Do they give you feedback?
Absolutely none. Zero.
You have a few restaurants, each I'm sure with its own peculiar story. What do you see as the narrative of Del Posto?
We started out big out of the gun and then we just cruised. We weren't constantly pushing. Since they took away the star last year, that was a real catalyst to change a lot of things. We got rid of the less expensive part in the bar area. We got rid of about half the tables on the mezzanine. We really made a concentrated effort to make sure that every single person that sat here had a great meal. We didn't do this for once. This is now the way we want to operate for the rest of our lives.
Is this elevated code red level of attention and detail sustainable across the Batali empire?
Well, we're not trying to get two Michelin stars in any other restaurant.
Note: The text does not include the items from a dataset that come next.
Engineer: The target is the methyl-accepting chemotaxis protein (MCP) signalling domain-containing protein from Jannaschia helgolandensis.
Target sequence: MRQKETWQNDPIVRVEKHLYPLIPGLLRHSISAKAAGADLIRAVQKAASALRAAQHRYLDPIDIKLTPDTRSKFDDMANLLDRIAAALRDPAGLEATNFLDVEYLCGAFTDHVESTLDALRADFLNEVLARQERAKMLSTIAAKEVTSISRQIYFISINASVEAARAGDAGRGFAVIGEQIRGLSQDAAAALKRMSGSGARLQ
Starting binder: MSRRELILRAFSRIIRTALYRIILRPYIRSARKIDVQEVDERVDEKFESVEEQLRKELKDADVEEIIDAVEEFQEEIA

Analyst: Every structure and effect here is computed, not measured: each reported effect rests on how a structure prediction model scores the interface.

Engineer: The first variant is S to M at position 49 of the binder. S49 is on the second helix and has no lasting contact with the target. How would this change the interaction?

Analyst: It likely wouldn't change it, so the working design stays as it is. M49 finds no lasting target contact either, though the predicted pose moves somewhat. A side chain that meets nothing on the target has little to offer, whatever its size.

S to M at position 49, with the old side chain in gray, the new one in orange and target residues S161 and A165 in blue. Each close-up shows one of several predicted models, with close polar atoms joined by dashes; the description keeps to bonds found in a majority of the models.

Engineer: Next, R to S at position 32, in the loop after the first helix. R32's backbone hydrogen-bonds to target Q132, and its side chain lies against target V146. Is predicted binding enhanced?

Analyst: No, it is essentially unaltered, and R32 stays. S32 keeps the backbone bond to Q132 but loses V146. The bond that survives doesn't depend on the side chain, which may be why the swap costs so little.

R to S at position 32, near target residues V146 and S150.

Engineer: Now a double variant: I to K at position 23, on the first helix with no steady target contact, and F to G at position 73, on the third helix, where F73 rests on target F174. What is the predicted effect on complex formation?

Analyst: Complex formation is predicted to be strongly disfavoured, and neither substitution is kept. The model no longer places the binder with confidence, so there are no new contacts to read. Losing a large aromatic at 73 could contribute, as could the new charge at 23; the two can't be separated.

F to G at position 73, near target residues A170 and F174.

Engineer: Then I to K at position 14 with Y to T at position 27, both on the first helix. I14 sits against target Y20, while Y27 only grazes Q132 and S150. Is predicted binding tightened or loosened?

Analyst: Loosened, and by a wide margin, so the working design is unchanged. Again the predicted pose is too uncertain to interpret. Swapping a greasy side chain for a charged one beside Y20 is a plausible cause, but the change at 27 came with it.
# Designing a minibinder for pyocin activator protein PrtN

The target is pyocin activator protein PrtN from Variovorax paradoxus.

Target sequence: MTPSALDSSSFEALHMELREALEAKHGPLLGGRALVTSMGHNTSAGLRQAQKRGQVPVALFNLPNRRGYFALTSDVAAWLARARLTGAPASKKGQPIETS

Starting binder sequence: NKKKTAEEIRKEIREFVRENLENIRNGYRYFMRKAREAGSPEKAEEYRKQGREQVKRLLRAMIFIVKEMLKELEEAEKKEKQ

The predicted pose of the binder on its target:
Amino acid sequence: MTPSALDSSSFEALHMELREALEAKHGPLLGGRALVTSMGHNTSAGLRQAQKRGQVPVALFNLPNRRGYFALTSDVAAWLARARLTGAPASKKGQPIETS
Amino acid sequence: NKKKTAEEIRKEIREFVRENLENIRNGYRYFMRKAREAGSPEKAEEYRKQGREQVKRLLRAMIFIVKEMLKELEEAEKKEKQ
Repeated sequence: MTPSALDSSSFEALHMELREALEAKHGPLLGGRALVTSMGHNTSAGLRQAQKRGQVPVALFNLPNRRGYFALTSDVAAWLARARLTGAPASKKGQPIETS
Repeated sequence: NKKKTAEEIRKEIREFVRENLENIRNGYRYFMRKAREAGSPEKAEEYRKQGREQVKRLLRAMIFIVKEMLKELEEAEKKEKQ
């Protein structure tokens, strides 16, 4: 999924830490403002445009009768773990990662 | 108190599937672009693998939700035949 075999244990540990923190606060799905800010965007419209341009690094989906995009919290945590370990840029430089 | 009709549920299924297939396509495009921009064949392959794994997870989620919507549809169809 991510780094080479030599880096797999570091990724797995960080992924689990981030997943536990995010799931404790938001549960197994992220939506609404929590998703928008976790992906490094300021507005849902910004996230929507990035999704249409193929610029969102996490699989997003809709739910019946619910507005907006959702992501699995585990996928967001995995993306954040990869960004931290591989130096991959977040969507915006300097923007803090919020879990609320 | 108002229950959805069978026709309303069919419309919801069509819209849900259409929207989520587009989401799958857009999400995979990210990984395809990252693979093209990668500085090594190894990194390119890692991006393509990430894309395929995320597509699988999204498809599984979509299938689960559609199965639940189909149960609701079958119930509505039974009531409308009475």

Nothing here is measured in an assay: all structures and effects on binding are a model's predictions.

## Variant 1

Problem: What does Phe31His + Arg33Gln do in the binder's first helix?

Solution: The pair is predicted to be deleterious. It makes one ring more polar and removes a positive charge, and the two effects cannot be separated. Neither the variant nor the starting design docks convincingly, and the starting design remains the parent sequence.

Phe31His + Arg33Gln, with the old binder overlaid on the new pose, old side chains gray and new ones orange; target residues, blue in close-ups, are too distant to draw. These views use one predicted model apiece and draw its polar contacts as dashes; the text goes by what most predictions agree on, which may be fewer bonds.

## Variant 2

I can guarantee that. It's hard work. Babbo is what it should be and I'm happy with it. Though we think it should have a Michelin Star because the Spotted Pig has a Michelin star and Eleven Madison has a Michelin Star and we think we're in that game. But again, we are what we are. If the music offends them, we're not turning it down to get a star.
[There's a bustle behind me. Batali's assistant approaches us.]
Assistant: I just want to interrupt to say a couple of co-chairs are here and want to say hello.
Ok, as soon as I'm done here, I'll be up in a sec. Isabella Rosselini is in the house. She's one of my co-chairs tonight.
Do you ever get star struck?
The first time I met her I couldn't even talk for an hour and a half. And we were at lunch.
How often are you in the kitchen and do you miss cooking?
I cook whenever I want. I make breakfast for my children everyday. I make dinner three nights a week at our house. My Mexican babysitter, Leonora Maya, makes dinner three nights a week, which I never miss. In restaurant kitchens, I go in when I feel like it. I move people out of their stations. My job, at that point, isn't really to set up the station, finish the cooking and walk off the line when I'm done. It's much less about the cooking and the alchemy. It's about removing the obstacles between the greatness of my staff and the greatness they can be.
How do you remove those barriers?
I talk to them.. I taste what they're doing. I look at it. I poke at it. I say, "Is that the best we can do or can we brown it a little more?" For us there isn't only one way. What we've always done is to establish an acceptable window of variation. If you burn something it's burnt. If it's not properly cooked, it's not properly cooked. But there's maybe two minutes in the pan that are absolutely perfect. Understanding that window is how you can cook on a daily basis when things that are going on are liquid around you. So I try to focus that window a little tighter.
I was talking to Chef Ducasse who said he thought of himself more as a creative director than an actor.
Right. I say, why don't we do something with chickpeas, whadya got? It's really their dish. I'm pushing them towards something that makes intuitive sense.
Do you find it difficult to staff such a sprawling empire? Sometimes talking to chefs, they lament the lack of the great American chef pipeline?
Nah, there's a hundred of them. They are great cooks all over. You just gotta find them. And the bottom line is: I don't have to make all the money. I pay guys. I pay them more than other guys pay them. The beauty of cooks is that for a dollar more they'll change jobs.